One way Caio said the firm is improving its risk in this regard is by backing repeat founders: Sim Shagaya (of uLesson and Konga), Etop Ikpe (Autochek and Cars45), and Grant Brooke (Shara and Twiga) come to mind. Despite their past ventures not achieving desired outcomes, Caio says these founders gained insights that will help them avoid repeating past mistakes and make better decisions in their new ventures. “When things don’t go as planned, it’s important to act swiftly, pivot, and move on to the next venture, knowing that lessons learned will pave the way for future success,” he said.

Another is by investing earlier in deals. In 2020, TLcom invested in Autochek and Okra at the pre-seed stage and has since followed up in subsequent rounds. Two years later, the firm launched a pre-seed strategy in which it set aside $5 million to be disbursed in small check sizes with a low-touch approach, creating a pipeline to its primary strategy at seed and Series A (upskilling platform Talstack is its first recipient). A portion of this fund, $2 million, was also dedicated to co-investing in women-led startups through FirstCheck Africa, a women-focused pre-seed fund. The firm says its commitment to gender balance is evident in its majority-female partnership and investment committee, where three out of five partners are women.

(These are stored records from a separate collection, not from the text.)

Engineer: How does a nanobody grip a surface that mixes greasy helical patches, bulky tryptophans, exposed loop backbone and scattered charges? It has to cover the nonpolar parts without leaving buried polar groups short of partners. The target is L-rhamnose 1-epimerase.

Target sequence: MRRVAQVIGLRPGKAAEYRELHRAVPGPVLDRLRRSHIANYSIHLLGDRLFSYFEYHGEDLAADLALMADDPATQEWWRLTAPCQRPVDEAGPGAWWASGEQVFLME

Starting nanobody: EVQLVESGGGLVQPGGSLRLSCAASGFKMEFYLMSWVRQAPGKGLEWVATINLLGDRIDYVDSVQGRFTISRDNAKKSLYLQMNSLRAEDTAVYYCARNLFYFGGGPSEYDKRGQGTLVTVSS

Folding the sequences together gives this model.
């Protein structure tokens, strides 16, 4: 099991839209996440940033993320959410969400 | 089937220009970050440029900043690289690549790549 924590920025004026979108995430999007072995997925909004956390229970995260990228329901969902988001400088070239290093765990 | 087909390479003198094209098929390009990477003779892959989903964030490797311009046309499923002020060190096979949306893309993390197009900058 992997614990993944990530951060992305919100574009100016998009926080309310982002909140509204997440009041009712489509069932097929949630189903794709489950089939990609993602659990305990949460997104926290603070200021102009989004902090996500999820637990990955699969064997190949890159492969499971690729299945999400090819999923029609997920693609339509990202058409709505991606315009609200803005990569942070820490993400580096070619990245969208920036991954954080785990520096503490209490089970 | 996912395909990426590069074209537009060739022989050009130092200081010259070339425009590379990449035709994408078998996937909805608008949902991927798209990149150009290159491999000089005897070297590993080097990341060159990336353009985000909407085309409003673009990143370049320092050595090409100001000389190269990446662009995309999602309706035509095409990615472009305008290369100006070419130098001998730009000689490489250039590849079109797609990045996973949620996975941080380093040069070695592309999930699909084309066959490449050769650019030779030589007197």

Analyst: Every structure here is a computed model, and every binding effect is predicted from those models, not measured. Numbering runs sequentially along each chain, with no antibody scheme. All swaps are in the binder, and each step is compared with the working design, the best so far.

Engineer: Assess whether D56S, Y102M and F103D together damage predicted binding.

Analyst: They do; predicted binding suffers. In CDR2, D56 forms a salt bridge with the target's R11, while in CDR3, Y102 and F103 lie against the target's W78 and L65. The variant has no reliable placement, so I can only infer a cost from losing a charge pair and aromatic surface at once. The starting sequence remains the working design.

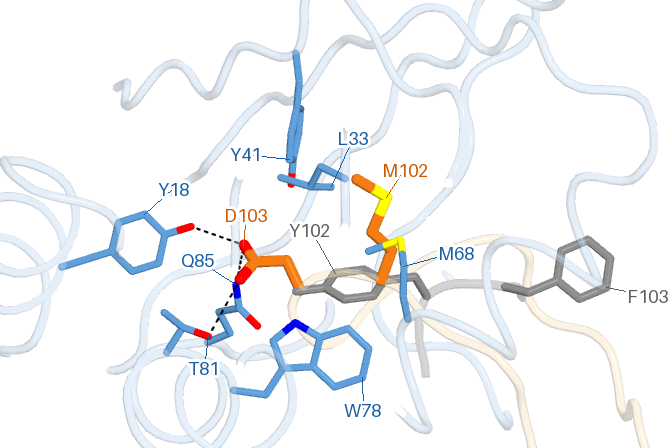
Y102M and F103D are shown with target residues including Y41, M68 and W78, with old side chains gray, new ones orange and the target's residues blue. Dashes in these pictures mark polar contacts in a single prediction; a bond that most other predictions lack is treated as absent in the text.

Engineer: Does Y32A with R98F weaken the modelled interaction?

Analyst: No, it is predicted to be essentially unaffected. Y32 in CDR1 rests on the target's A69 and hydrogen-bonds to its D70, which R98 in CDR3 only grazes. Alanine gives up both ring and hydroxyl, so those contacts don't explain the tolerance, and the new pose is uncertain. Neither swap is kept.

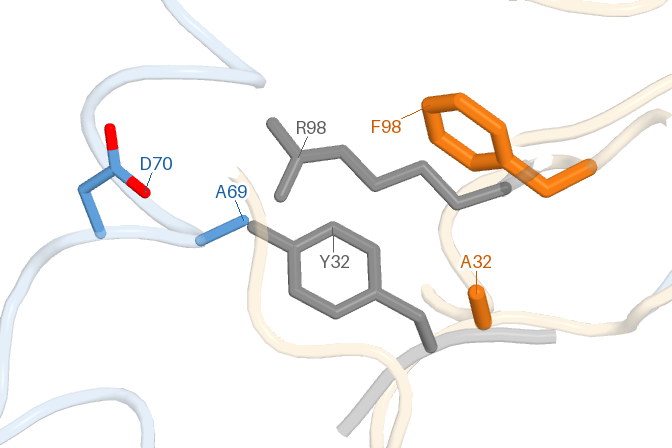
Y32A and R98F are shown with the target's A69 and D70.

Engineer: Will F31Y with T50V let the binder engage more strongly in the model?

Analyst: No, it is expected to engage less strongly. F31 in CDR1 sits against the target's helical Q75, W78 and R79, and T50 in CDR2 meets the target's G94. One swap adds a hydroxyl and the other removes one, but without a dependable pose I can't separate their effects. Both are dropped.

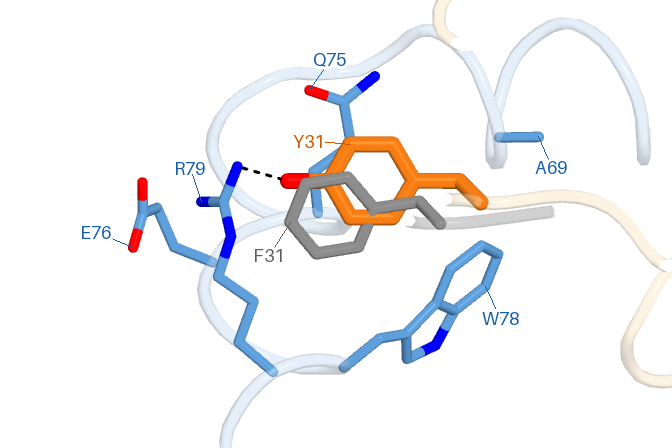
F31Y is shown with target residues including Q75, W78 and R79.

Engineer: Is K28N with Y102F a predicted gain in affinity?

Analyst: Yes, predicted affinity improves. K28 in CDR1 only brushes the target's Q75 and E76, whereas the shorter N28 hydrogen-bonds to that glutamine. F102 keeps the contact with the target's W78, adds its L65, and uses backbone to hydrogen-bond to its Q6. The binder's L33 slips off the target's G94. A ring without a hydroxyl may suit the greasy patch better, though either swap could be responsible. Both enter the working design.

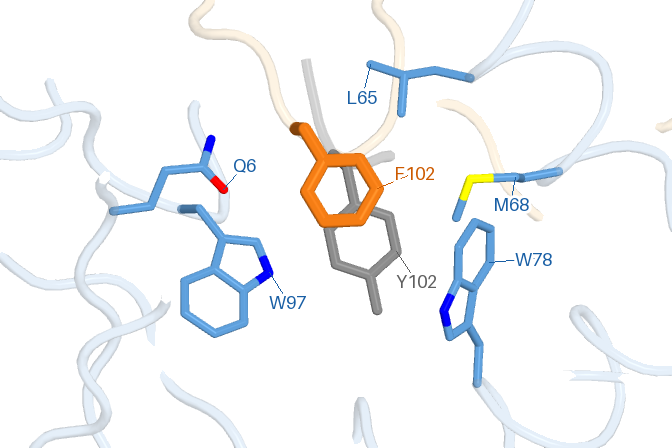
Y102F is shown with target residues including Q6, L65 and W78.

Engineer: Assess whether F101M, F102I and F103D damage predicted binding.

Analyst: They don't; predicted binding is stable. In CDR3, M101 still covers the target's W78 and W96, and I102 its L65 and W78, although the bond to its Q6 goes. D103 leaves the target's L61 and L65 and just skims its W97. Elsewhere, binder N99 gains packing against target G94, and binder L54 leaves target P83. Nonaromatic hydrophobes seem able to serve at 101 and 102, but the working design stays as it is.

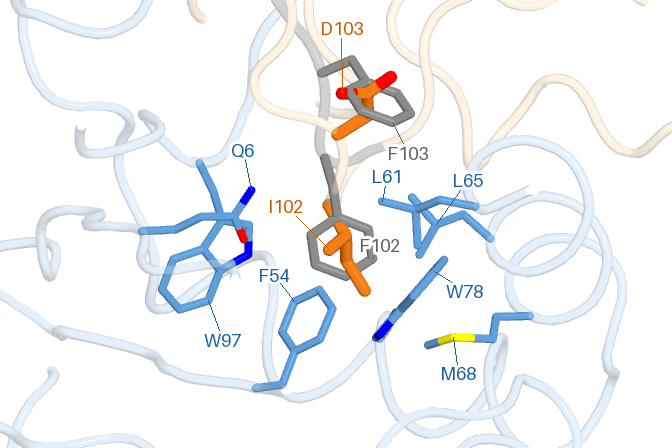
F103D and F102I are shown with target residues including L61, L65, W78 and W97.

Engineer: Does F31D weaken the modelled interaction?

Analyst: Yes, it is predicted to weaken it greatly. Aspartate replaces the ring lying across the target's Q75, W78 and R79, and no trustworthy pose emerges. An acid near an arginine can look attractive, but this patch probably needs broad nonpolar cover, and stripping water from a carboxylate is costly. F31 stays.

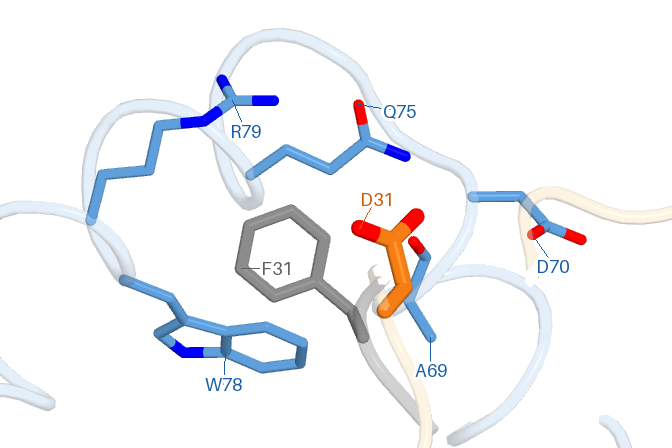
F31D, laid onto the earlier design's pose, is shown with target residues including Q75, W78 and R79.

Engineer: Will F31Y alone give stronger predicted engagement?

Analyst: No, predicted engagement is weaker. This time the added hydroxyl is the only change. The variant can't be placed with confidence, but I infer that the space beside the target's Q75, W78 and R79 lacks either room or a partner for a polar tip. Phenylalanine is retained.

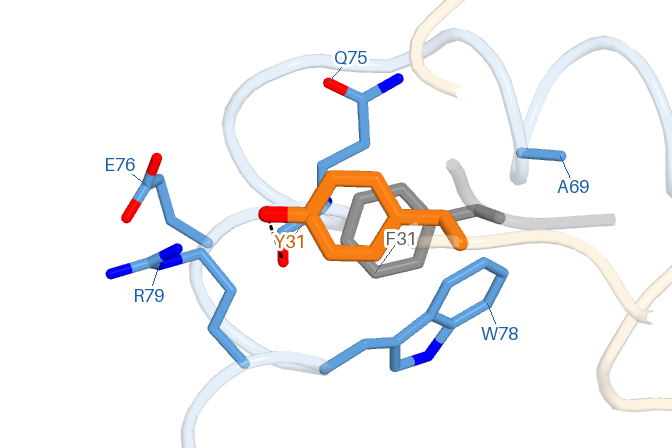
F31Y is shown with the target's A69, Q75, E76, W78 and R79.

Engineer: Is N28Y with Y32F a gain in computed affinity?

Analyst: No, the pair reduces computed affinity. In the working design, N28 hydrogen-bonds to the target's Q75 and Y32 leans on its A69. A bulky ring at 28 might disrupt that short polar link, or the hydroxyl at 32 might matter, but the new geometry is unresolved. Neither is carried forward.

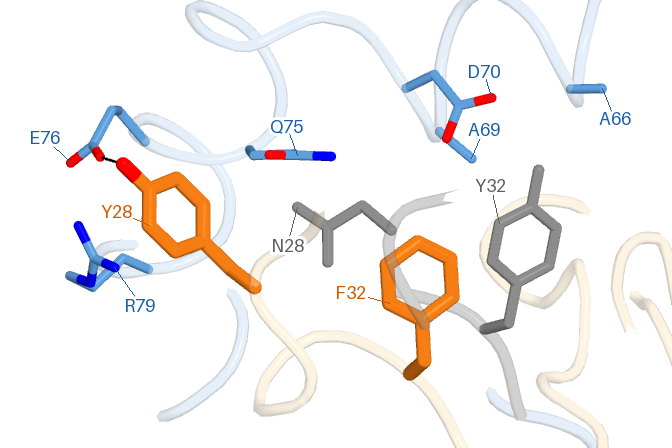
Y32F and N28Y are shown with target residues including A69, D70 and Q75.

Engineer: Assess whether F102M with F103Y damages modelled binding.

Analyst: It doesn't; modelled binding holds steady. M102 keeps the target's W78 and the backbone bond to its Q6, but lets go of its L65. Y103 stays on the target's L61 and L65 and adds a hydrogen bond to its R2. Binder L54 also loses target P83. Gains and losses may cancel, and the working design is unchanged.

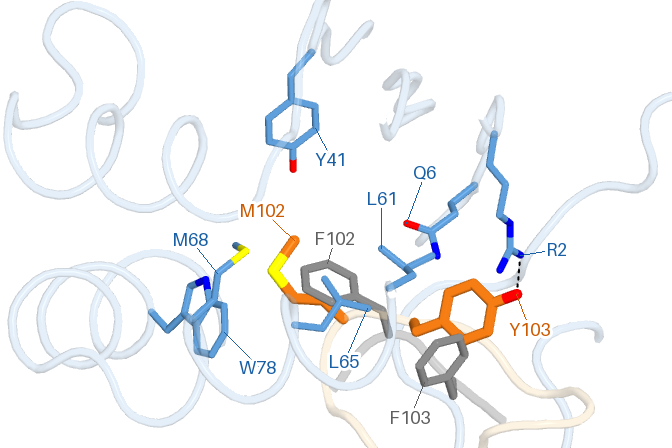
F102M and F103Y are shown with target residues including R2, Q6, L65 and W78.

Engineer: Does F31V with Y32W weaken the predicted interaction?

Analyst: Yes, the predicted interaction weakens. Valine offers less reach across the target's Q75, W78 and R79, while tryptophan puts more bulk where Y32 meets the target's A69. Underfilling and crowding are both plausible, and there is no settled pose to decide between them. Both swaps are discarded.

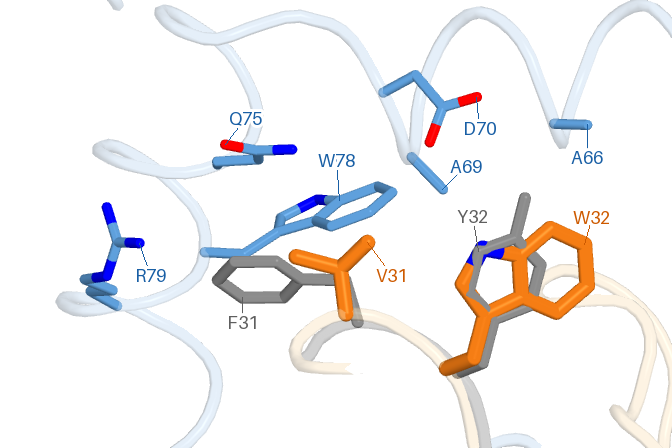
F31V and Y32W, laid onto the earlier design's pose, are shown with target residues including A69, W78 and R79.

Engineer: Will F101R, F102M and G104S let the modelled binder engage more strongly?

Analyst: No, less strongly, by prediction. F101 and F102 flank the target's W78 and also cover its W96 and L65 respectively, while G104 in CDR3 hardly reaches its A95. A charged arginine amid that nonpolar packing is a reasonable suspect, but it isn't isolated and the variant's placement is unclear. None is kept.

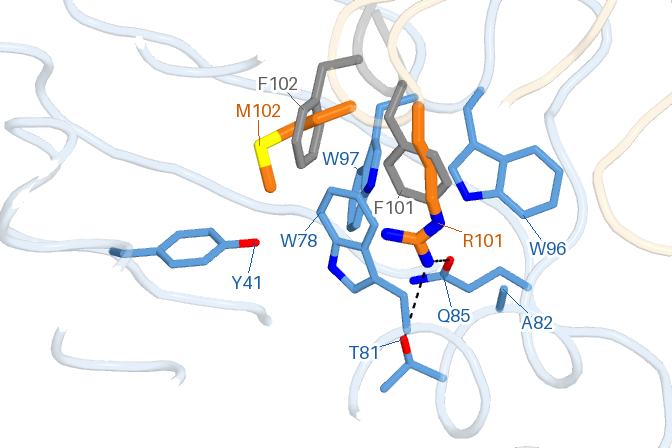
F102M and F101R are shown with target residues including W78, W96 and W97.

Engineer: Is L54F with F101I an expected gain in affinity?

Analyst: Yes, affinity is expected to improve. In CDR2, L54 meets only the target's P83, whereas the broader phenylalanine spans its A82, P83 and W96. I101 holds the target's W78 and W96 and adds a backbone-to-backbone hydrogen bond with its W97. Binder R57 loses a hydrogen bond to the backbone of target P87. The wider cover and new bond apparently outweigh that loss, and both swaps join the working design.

TLcom Capital appoints Eloho Omame as partner to back more pre-seed and female-led startups

TLcom has already backed six companies from its new fund, with initial investments ranging from $1 million to $3 million. They include SeamlessHR, FairMoney, Zone, and Vendease. Additionally, the firm has invested in ILLA, a middle-mile logistics platform, and Littlefish, which enable payments and banking products for SMEs, marking its first investments in Egypt and South Africa, respectively.

“For us, the Big Four markets always continue to produce the most valuable companies, so it was important to add Egypt and South Africa as destinations of our capital,” said Caio, noting that TLcom’s portfolio before now has primarily had startups based out of Nigeria and Kenya, where the firm has since expanded its operational capacity and expertise.

Other notable venture capital firms like Norrsken22, Al Mada, Algebra Ventures and Partech Africa have also raised significant funds to back African startups from pre-seed to Series C. However, as these funds are deployed across various stages of startup growth, attention will turn to the exit opportunities they facilitate and the tangible returns they deliver to their LPs, as these outcomes play a crucial role in driving the overall growth of the African tech ecosystem.

“Africa shouldn’t just be about how much money is going in, but also about returns,” Caio said. “We need global capital to look at Africa and think of a place where good investments can be made and technology can generate much value. That’s still to be achieved at scale, so that’s our primary target.”